Richard Russo, Pulitzer-prize winning author of Empire Falls, is back with his first novel in six years and once again dragging the rivers of quiet suburban life. Bridge of Sighs takes place in Thomaston, an imagined town in upstate New York, and tells the story of Lou Lynch, lifetime resident of the town and owner and proprietor of a local convenience store. As we pick up the story, Lynch and his wife Sarah are 60 years old and planning a trip to Italy to, among other things, see their childhood friend Bobby Marconi. Bobby is now a budding painter, and has changed his name to Bobby Noonan to distance himself from his abusive father.
We see early on that Lou, like his father before him, prefers to take things at face value. He likes Thomaston, even if it might be a quiet place that he’s never had the chance to get away from for very long. The trip to Italy is a source of apprehension for Lou, as he prefers to stay within the safe, well-known walls of his store. The only thing drawing him there is Noonan, who Lou looks forward to seeing, even if Noonan hasn’t answered his letters.
Those letters are not the only writing Lou Lynch has been doing, either. He’s begun to write his memoirs and, as we pick up the novel he is buried deep in reliving his childhood. Using this obvious device, Russo takes us back into Lynch’s past and he rarely looks back. The present action takes a back seat as Lynch tells us about meeting Bobby, about his optimistic father and his acerbically realistic mother, about coming to know his wife Sarah in high school. What becomes apparent, mainly through Lou’s mothers observations, is that Lynch doesn’t feel he’s changed much since childhood. He always wanted to be like his father — seeing things the way he wanted to see them, hoping for the best from people.
And, in the end, Bridge of Sighs seems to be Russo’s attempt to come to grips with the notion that none of us change. At one point, Sarah’s father, a quirky high school teacher, tells his class that by 15 or 16 our personalities are already established. There’s no more growing to do. We are who we are until we are buried. And, as we see Lynch’s childhood unfold, his moves become achingly predictable. We know he’ll long for Bobby’s friendship, hope he’ll call or write, even as Bobby is constantly pulling away. We know, when Sarah leaves for college, that Lou won’t be able to cope, will be sure that she will leave him for someone else. Someone better.
Even as he writes his memoirs, Lynch seems aware of their futility. He says at one point they could probably be called “The Most Boring Story Ever Told”. Of course, if Russo agrees with this defensive qualifier, it doesn’t come across in page count. The bulk of this big novel is spent in Lynch’s past, though occasionally we get the information from Sarah’s or Noonan’s recollections. And while these characters are typically well-done by Russo, full of everyday charm and believably muted quirks, in the end it is difficult for us to really know if Lynch — and Russo by extension — is right, if he’s stayed the same, because there is no balance between the past and present action.

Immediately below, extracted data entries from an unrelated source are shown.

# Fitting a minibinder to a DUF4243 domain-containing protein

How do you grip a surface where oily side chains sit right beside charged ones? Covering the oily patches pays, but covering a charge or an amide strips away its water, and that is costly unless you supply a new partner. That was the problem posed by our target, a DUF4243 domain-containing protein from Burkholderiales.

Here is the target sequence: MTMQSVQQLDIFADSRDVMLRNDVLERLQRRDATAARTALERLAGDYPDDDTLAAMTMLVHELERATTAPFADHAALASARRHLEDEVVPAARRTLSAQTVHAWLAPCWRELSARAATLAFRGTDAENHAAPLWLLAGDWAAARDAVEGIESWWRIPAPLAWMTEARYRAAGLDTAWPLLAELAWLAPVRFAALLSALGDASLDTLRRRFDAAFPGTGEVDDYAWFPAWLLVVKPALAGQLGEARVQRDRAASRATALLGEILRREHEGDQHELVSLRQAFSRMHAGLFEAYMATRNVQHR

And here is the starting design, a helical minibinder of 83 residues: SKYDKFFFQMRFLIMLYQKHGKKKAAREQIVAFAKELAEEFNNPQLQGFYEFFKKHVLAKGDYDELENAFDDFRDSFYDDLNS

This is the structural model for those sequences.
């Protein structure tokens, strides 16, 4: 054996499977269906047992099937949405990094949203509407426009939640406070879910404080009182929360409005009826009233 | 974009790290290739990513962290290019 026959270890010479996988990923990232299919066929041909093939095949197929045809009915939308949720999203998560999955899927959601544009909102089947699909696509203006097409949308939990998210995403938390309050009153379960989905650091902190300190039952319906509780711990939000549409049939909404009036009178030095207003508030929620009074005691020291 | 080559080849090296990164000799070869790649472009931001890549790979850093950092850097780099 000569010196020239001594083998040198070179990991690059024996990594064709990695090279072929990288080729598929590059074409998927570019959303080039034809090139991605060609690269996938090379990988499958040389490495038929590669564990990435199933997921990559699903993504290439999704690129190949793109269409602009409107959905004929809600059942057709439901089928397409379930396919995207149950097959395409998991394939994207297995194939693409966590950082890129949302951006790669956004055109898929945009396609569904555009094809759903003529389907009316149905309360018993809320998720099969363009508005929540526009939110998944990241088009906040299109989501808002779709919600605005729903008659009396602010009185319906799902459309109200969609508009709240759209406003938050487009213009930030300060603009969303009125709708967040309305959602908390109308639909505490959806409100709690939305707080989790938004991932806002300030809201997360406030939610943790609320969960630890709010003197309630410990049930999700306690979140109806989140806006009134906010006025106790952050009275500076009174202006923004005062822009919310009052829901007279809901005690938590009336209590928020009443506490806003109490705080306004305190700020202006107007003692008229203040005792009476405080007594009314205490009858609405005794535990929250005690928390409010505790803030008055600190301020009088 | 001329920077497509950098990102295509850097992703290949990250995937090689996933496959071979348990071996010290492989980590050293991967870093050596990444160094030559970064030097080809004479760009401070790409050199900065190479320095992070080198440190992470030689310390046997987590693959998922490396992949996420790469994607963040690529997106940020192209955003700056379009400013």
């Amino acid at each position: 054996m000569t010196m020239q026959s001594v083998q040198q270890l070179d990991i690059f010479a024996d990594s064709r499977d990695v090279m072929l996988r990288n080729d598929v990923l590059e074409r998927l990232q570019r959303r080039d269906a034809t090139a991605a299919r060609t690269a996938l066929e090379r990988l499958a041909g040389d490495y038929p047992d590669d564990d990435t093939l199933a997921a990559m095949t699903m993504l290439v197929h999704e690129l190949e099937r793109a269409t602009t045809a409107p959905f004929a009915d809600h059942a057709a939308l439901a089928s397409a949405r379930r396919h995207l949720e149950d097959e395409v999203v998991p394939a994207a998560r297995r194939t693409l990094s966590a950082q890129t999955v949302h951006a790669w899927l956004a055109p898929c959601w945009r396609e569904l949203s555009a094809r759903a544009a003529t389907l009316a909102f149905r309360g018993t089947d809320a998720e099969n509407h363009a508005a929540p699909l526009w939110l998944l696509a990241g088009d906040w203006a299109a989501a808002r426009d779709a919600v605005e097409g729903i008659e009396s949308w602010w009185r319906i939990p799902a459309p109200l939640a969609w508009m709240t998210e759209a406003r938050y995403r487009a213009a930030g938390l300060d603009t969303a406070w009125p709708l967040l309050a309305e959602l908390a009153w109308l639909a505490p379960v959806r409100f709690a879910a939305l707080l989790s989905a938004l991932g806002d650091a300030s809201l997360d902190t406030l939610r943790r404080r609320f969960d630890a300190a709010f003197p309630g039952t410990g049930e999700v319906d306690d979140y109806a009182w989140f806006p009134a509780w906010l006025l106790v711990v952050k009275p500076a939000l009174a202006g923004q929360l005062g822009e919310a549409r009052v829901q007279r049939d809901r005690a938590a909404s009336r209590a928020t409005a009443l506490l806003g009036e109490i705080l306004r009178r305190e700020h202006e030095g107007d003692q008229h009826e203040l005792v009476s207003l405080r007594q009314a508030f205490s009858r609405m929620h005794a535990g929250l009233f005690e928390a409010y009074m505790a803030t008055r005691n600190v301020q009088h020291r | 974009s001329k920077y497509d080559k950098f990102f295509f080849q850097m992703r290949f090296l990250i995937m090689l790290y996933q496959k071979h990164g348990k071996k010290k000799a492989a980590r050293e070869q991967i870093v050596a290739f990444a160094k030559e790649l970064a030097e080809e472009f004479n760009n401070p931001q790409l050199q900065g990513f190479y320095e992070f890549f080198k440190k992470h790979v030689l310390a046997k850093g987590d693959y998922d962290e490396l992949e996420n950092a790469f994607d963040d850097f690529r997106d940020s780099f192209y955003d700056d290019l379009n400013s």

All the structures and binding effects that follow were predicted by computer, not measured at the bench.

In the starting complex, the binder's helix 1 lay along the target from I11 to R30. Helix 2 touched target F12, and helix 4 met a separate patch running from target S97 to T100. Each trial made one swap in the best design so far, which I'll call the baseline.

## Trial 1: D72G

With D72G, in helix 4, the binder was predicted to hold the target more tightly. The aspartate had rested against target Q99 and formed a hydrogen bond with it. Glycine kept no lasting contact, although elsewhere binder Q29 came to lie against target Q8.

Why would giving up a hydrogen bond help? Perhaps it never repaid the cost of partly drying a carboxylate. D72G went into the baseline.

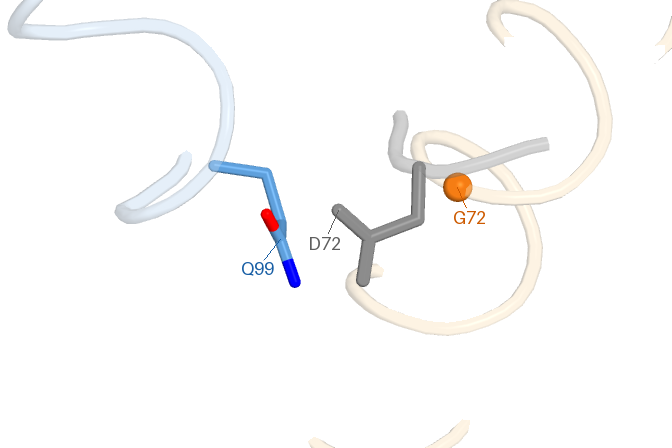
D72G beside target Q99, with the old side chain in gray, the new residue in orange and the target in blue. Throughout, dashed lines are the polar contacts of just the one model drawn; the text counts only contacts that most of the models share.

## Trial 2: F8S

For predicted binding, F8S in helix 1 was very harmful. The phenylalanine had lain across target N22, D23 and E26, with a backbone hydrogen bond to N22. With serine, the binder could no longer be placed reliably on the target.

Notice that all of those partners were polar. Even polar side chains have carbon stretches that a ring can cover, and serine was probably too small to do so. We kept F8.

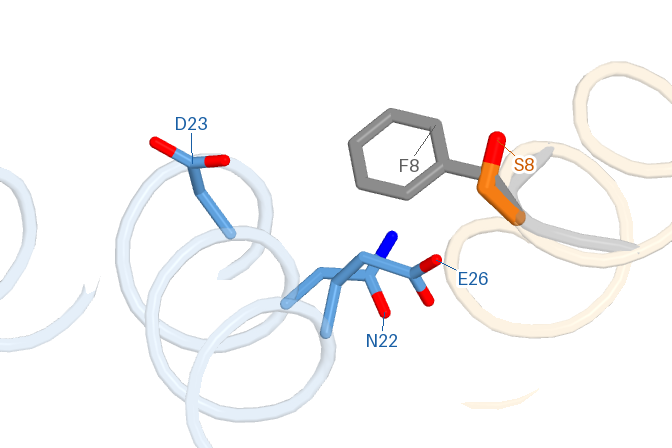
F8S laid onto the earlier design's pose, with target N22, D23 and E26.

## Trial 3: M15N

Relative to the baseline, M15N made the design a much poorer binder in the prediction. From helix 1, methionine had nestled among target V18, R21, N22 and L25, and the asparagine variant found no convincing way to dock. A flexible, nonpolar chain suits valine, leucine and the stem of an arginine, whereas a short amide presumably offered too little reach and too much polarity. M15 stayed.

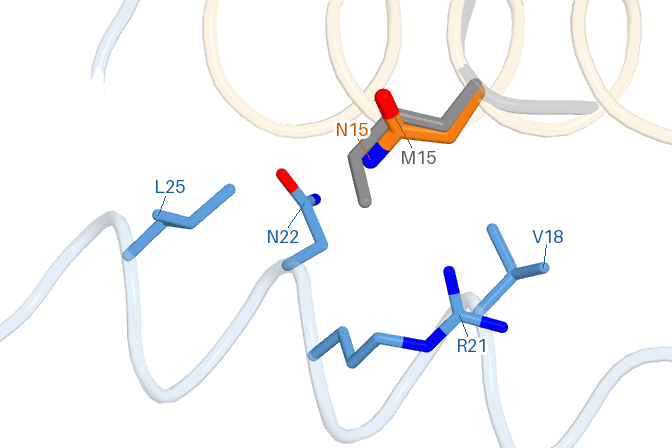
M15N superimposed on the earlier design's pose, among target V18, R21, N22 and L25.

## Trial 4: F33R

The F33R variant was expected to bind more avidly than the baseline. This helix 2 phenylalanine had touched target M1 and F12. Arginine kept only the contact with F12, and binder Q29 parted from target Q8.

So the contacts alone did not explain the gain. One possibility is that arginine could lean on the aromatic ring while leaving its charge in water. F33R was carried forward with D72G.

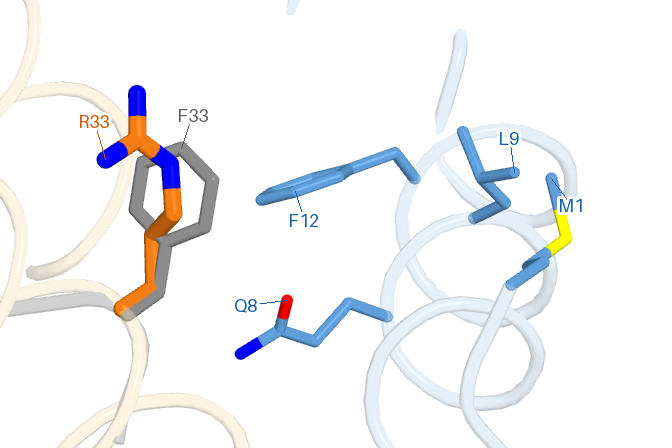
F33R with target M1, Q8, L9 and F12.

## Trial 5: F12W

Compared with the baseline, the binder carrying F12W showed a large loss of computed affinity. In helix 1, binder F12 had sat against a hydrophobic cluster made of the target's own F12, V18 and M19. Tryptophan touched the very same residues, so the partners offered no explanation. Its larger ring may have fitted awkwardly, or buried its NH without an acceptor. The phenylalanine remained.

Where Empire Falls used the history of a town, and the secret-riddled past of a family, to inform the present, Bridge of Sighs gets bogged down in the past more as a book than Lynch does as a character. Rather than informing the present, and revealing anything new about the characters, it overwhelms the present action. And because of the unbalance, when we get to the small plot twists that come towards the end of the book, they feel both rushed and a little flat.
The set-up to Bridge of Sighs may also be just a little too similar to its predecessor. Thomaston is the same sort of failing, end-of-an-era, small town as Empire Falls is, with a factory that manages to poison the river before it shuts down. Lou, like the Empire Grill’s Miles, runs a store that always seemed destined to fail but never does. And these similarities would be fine, but this novel just does not have the level of execution Empire Falls had, making the book feel like more of a rehash of themes we’ve seen Russo grapple with before and with better success.
Russo still has a quiet, confident charm to his prose in Bridge of Sighs, and the book is not without its stunning moments — particularly between Lou and his mother. But unfortunately, those moments are few and don’t quite add up to enough to keep the book afloat.